Vercel AI SDK / OpenAI / OpenAI API

@ai-sdk/openai does not handle quota-related errors

Developer using @ai-sdk/openai encounters quota exceeded errors but the SDK fails to parse/handle them properly, causing silent failures or missing error details in their application Includes evidence for Vercel AI SDK / OpenAI troubleshooting demand.

Category
OpenAI API
Error signature
InsufficientQuotaError: type: 'insufficient_quota', code: 'insufficient_quota' - @ai-sdk/openai schema does not include quota error types in error response
Quick fix
Reduce request pressure, check quota or plan limits, and retry with backoff instead of immediate repeated requests.
Updated

What this error means

InsufficientQuotaError: type: 'insufficient_quota', code: 'insufficient_quota' - @ai-sdk/openai schema does not include quota error types in error response is a Vercel AI SDK / OpenAI failure pattern reported for developers trying to developer using @ai-sdk/openai encounters quota exceeded errors but the sdk fails to parse/handle them properly, causing silent failures or missing error details in their application. Based on the imported evidence, treat this as a tool-specific troubleshooting page rather than a generic API error.

Why this happens

Found in Vercel AI repo issue #10304 (2025-11-17). The @ai-sdk/openai provider does not include insufficient_quota types in its error schema, causing quota errors from OpenAI to be dropped silently. High commercial value — affects serverless/API gateway deployments with direct billing exposure.
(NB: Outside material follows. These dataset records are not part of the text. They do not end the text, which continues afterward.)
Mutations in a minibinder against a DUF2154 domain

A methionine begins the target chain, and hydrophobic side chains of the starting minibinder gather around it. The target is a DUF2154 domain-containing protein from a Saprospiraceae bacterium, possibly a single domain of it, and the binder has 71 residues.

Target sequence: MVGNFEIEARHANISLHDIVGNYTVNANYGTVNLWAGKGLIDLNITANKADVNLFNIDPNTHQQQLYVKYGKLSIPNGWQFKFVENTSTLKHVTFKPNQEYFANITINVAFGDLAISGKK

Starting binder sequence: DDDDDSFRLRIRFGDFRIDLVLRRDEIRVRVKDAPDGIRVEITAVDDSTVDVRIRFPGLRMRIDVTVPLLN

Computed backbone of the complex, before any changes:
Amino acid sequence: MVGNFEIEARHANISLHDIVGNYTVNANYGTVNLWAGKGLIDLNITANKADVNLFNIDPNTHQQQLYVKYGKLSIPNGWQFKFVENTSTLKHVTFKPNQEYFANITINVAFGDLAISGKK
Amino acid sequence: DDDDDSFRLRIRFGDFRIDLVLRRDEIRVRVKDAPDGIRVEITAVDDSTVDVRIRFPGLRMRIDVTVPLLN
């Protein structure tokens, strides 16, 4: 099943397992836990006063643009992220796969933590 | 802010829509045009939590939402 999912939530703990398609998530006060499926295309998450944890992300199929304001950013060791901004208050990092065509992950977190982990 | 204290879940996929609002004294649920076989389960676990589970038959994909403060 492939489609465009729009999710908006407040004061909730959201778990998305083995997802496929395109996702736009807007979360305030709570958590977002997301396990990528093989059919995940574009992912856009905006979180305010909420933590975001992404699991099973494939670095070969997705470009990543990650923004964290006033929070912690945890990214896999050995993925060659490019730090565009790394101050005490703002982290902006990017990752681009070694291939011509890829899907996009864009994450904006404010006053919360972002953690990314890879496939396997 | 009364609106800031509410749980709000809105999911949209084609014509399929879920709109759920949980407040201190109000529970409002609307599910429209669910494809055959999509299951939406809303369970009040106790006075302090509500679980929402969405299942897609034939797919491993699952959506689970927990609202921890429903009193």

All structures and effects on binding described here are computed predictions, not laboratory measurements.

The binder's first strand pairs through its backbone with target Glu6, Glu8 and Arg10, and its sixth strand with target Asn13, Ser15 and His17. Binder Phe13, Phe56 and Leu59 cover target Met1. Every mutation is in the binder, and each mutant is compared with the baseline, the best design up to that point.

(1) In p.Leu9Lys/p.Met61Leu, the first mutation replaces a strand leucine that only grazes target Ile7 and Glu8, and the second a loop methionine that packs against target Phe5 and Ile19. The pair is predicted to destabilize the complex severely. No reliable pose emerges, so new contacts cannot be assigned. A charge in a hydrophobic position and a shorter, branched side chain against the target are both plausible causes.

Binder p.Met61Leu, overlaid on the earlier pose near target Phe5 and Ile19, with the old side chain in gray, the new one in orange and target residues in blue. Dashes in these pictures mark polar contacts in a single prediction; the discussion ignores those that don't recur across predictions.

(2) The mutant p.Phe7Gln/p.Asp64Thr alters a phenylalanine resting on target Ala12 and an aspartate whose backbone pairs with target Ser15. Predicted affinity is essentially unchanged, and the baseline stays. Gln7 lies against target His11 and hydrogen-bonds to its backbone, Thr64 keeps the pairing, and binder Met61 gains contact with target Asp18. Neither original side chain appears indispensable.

Category: OpenAI API because the root cause is OpenAI returning quota errors.

Common causes

Quick fixes

  1. Confirm the exact error signature matches InsufficientQuotaError: type: 'insufficient_quota', code: 'insufficient_quota' - @ai-sdk/openai schema does not include quota error types in error response.
  2. Check the Vercel AI SDK / OpenAI account, local tool state, and provider configuration involved in the failing workflow.
  3. Reduce request pressure, check quota or plan limits, and retry with backoff instead of immediate repeated requests.
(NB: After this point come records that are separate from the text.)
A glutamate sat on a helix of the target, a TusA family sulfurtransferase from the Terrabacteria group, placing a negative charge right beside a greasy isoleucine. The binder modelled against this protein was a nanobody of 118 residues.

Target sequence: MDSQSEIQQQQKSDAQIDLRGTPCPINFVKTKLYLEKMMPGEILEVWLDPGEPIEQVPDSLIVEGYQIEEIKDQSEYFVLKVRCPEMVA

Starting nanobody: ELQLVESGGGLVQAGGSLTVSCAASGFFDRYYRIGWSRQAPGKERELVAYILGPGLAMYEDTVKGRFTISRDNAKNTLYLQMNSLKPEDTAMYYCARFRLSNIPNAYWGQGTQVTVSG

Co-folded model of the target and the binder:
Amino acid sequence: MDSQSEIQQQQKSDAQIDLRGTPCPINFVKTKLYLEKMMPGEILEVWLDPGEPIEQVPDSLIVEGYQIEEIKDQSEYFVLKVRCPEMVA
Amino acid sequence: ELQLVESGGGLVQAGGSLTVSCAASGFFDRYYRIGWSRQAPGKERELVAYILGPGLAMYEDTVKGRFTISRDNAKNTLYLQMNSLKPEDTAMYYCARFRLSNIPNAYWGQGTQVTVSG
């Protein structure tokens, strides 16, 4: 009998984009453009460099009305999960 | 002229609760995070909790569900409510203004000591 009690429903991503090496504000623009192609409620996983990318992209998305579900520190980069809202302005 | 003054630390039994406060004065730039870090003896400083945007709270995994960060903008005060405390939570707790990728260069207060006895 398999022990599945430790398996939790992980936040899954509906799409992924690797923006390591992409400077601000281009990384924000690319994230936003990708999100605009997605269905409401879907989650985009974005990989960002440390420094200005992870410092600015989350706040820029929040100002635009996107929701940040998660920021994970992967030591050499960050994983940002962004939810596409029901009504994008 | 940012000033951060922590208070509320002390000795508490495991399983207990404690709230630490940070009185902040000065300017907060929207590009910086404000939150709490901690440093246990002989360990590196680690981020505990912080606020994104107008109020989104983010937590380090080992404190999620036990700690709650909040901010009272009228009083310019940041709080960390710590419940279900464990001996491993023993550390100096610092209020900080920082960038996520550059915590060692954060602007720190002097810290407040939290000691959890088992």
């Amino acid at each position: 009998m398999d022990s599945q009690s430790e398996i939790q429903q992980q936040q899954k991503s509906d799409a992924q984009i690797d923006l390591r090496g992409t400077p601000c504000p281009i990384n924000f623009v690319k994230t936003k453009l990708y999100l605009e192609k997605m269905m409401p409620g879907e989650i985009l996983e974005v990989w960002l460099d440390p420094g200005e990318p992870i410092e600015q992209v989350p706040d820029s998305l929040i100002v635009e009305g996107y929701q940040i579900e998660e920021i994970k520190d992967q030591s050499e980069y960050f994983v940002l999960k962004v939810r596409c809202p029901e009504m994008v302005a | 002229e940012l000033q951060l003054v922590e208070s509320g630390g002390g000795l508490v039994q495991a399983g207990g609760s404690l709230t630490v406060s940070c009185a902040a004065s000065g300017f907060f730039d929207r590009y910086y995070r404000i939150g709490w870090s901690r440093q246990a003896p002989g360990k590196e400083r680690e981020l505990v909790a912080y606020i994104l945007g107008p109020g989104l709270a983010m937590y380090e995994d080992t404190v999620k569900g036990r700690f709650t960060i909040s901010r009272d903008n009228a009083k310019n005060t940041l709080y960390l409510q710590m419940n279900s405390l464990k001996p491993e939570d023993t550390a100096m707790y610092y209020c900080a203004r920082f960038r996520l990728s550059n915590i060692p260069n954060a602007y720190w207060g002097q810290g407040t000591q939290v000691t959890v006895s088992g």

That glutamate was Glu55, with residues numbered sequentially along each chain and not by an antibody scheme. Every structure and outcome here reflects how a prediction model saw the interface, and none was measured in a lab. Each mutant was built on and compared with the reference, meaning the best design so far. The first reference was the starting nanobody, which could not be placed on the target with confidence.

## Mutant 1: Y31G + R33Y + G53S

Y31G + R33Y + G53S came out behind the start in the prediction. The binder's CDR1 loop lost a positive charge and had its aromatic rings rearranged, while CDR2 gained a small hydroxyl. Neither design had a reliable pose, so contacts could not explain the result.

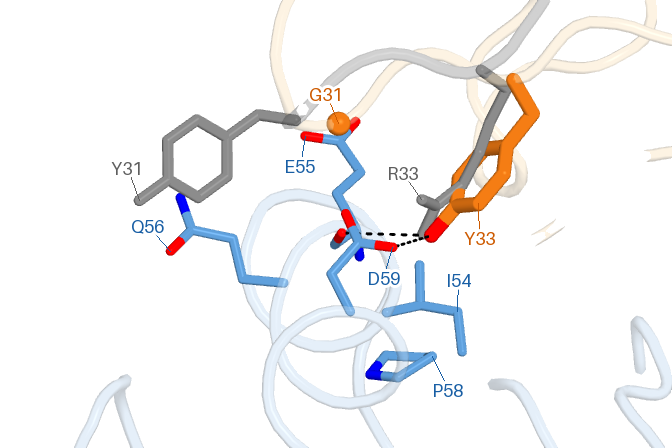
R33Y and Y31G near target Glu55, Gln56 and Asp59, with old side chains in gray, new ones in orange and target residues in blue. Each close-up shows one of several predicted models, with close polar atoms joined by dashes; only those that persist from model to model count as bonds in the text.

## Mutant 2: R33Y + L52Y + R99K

Platform/tool-specific checks

Step-by-step troubleshooting

  1. Capture the exact error message and the command, editor action, or request that triggered it.
  2. Check whether the failure is account/auth, quota/rate, model/provider, local runtime, or deployment configuration.
  3. Review the source evidence below and compare it with your environment.
  4. Apply one change at a time and rerun the smallest failing action.
  5. Keep the working fix documented for the team or deployment environment.

How to prevent it

Sources checked

Evidence note: Found in Vercel AI repo issue #10304 (2025-11-17). The @ai-sdk/openai provider does not include insufficient_quota types in its error schema, causing quota errors from OpenAI to be dropped silently. High commercial value — affects serverless/API gateway deployments with direct billing exposure. Category: OpenAI API because the root cause is OpenAI returning quota errors.

FAQ

What should I check first?

Start with the exact InsufficientQuotaError: type: 'insufficient_quota', code: 'insufficient_quota' - @ai-sdk/openai schema does not include quota error types in error response text and the smallest action that reproduces it.

Can I ignore this error?

No. Treat it as a failed Vercel AI SDK / OpenAI workflow until the root cause is understood.
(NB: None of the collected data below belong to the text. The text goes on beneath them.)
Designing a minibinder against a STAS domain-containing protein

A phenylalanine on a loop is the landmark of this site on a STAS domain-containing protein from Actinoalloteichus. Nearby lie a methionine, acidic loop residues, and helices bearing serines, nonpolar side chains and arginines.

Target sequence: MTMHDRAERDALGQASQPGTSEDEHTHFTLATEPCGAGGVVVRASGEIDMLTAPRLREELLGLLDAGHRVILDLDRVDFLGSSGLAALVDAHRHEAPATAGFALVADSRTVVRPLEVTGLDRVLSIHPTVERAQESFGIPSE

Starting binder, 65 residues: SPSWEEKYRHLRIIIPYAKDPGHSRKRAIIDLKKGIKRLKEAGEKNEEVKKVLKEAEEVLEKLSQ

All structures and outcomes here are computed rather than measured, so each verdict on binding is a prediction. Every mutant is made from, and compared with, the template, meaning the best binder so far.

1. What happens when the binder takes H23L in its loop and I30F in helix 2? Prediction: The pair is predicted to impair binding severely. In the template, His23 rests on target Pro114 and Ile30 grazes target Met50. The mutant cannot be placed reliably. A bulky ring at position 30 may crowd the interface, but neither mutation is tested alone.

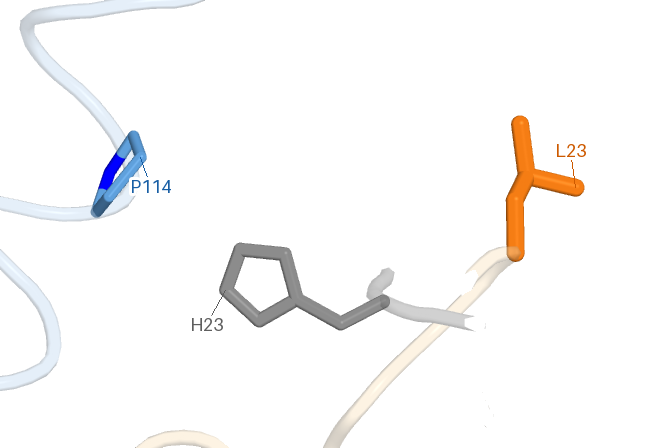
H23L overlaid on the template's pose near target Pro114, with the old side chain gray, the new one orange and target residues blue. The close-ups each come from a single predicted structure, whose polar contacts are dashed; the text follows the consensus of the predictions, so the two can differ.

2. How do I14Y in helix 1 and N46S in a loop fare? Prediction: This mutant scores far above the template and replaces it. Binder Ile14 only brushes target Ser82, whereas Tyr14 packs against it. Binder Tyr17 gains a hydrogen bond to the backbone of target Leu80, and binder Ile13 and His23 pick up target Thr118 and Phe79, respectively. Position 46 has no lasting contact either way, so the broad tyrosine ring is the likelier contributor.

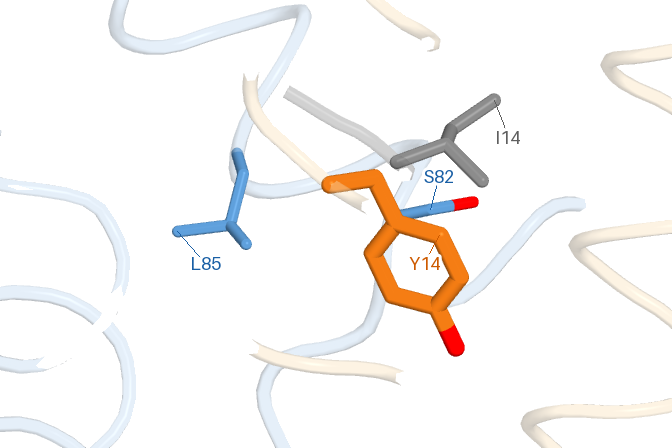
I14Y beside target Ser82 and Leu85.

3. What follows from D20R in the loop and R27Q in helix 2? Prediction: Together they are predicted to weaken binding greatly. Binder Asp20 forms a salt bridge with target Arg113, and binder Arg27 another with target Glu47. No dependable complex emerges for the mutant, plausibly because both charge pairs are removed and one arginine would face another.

Is this guaranteed to have one fix?

No. The imported evidence supports the troubleshooting path above, but tool behavior can vary by account, plan, version, provider, and local configuration.

How do I know the fix worked?

Rerun the same command, editor action, or request. The fix is working when that action completes without InsufficientQuotaError: type: 'insufficient_quota', code: 'insufficient_quota' - @ai-sdk/openai schema does not include quota error types in error response.